Камилла стояла у подножия установленной здесь скульптуры. На голове мраморного Давида еще лежала снежная шапка. Госпожа де Ларди молча созерцала белого юношу с фиговым листочком. Теодор остановился неподалеку, боясь помешать.

– Память иногда творит с нами странные вещи, да, шевалье?

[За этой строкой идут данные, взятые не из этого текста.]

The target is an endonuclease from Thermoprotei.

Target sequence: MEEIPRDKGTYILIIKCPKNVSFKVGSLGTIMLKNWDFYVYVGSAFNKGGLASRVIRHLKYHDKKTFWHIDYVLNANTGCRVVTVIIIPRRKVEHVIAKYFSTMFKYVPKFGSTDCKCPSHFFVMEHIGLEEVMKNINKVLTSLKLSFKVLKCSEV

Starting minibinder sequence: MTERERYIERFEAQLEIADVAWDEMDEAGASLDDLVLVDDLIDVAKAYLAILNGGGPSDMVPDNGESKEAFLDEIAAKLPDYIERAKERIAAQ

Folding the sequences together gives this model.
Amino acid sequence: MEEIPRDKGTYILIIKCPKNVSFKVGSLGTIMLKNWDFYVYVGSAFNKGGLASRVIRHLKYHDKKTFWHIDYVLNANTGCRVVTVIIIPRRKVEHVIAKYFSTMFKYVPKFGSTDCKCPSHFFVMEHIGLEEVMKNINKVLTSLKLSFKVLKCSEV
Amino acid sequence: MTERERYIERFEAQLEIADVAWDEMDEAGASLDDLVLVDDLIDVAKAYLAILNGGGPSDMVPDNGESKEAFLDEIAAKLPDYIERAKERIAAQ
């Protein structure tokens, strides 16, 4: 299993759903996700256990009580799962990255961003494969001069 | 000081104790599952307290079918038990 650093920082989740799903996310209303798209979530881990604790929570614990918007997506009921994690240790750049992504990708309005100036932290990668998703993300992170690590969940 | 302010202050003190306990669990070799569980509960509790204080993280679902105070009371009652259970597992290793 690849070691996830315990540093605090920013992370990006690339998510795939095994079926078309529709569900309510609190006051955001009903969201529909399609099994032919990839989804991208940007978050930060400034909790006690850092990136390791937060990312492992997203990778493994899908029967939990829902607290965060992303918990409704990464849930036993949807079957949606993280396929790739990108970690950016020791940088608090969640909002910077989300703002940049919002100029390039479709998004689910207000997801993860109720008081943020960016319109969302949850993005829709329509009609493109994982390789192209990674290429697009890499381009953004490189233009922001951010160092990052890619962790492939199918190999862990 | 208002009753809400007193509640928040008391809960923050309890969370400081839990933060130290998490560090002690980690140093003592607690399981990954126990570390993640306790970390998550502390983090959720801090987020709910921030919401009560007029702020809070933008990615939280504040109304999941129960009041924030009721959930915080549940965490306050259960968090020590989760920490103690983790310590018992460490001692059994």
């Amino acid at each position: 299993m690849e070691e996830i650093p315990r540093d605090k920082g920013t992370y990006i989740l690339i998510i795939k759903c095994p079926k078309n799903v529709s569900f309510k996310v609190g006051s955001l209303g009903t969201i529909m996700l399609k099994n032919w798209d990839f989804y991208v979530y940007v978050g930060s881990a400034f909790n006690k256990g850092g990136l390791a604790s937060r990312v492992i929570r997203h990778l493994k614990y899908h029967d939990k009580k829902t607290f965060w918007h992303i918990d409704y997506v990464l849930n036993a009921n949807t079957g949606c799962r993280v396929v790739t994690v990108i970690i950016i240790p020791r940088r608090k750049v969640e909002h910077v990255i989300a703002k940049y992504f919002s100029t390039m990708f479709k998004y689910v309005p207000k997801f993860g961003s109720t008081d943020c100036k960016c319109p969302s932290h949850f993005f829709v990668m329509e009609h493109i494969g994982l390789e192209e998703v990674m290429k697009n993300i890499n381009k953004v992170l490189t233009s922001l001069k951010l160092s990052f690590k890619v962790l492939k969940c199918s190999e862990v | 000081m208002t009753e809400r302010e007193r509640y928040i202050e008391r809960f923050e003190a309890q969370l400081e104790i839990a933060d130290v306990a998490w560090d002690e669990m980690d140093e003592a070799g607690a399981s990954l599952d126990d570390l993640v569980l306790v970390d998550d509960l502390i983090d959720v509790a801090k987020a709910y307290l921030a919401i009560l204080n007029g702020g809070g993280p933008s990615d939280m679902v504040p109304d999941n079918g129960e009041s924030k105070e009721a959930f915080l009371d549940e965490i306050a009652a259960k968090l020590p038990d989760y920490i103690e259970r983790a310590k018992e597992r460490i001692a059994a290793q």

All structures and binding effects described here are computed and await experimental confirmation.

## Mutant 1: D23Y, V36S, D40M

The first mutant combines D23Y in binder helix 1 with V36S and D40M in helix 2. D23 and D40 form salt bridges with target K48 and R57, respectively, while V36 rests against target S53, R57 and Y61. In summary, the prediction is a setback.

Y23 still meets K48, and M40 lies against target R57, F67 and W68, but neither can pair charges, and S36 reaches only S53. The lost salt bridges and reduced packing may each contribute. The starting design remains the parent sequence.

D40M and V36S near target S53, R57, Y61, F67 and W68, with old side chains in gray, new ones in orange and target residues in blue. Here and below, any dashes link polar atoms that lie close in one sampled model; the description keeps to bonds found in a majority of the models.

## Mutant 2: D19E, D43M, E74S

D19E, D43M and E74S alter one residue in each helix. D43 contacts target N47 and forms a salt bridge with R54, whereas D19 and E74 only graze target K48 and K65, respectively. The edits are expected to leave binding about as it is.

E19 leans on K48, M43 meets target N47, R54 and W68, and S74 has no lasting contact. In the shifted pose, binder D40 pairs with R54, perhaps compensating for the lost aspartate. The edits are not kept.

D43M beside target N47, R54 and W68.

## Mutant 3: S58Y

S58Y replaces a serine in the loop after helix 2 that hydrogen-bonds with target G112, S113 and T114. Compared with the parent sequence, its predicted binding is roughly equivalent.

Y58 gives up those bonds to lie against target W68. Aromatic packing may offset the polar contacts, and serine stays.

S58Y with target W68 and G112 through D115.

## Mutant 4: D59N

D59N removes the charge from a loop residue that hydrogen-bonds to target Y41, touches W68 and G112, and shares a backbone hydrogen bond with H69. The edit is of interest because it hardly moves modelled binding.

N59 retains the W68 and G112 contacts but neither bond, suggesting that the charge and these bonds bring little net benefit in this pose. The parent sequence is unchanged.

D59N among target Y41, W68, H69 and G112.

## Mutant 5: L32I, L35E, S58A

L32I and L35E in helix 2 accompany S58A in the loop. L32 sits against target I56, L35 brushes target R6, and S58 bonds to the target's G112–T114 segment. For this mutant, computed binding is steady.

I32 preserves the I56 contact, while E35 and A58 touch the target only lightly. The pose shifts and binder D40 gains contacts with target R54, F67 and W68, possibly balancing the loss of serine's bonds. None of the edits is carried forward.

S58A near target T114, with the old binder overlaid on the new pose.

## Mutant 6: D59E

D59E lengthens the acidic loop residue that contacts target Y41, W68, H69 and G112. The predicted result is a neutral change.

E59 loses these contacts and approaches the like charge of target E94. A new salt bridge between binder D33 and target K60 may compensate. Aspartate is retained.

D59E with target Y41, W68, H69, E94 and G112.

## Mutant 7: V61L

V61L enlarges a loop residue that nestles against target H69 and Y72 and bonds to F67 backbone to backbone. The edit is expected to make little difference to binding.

Он вздрогнул. Итак, о чем же был их недавний разговор, – о нем одном или о ней тоже?

– Почему вы это сказали?

– Опять вы отвечаете вопросом на вопрос. Я покладистее вас, и потому скажу. Сегодня я увидела в ваших глазах эту вселенскую тоску и подумала, что вы видите в моих собственных глазах. Какую-то циничную старуху, да? – Она, наконец, повернулась и посмотрела на Теодора. – Цинизм – великое изобретение человечества, но нельзя вечно быть циником с самим собой. Вы согласны?

– Сударыня, вы стоите по колено в снегу, вы замерзнете.

– А вот наш общий друг Анри совсем другой, – продолжала она, будто не расслышав. – Поет всё те же песенки, что и в молодости, возрождается из пепла и вместе с тем мудреет… И как-то выжил без цинизма. Ладно, эту сказку я вам потом расскажу. Ну, а вы? Из чего скована ваша броня? А маска какова?

– Смотрите и увидите, – сказал Теодор. – Вам виднее, маска к вам обращена… И снова я предлагаю покинуть эту полянку. Не хватало еще, чтобы вы заболели.

Камилла бросила взгляд на Давида.

– Если бы статуи могли говорить… – Она покачала головой и не окончила фразу. Теодор сделал несколько шагов и предложил Камилле руку; они вместе двинулись к дому. – Простите меня, шевалье, я таскаю вас по снегу, а вы еще не вполне здоровы.

– Вполне. В ближайшие дни я готов отправиться в путь.

– Отговаривать вас бесполезно, да? Ну что ж, – она похлопала его по руке. – Тогда сейчас вы выпьете свое лекарство… Простите, это все чудачества старой девы, нерастраченный материнский инстинкт: мне просто необходимо о ком-нибудь заботиться, только не вздумайте предлагать мне котенка.

Теодор улыбнулся.

Странное поведение Камиллы не давало ему покоя некоторое время; но вскоре хозяйка замка пришла в свое обычное настроение, и Виллеру решил отложить расспросы на потом. Он не был уверен, что вообще имеет право что-то спрашивать.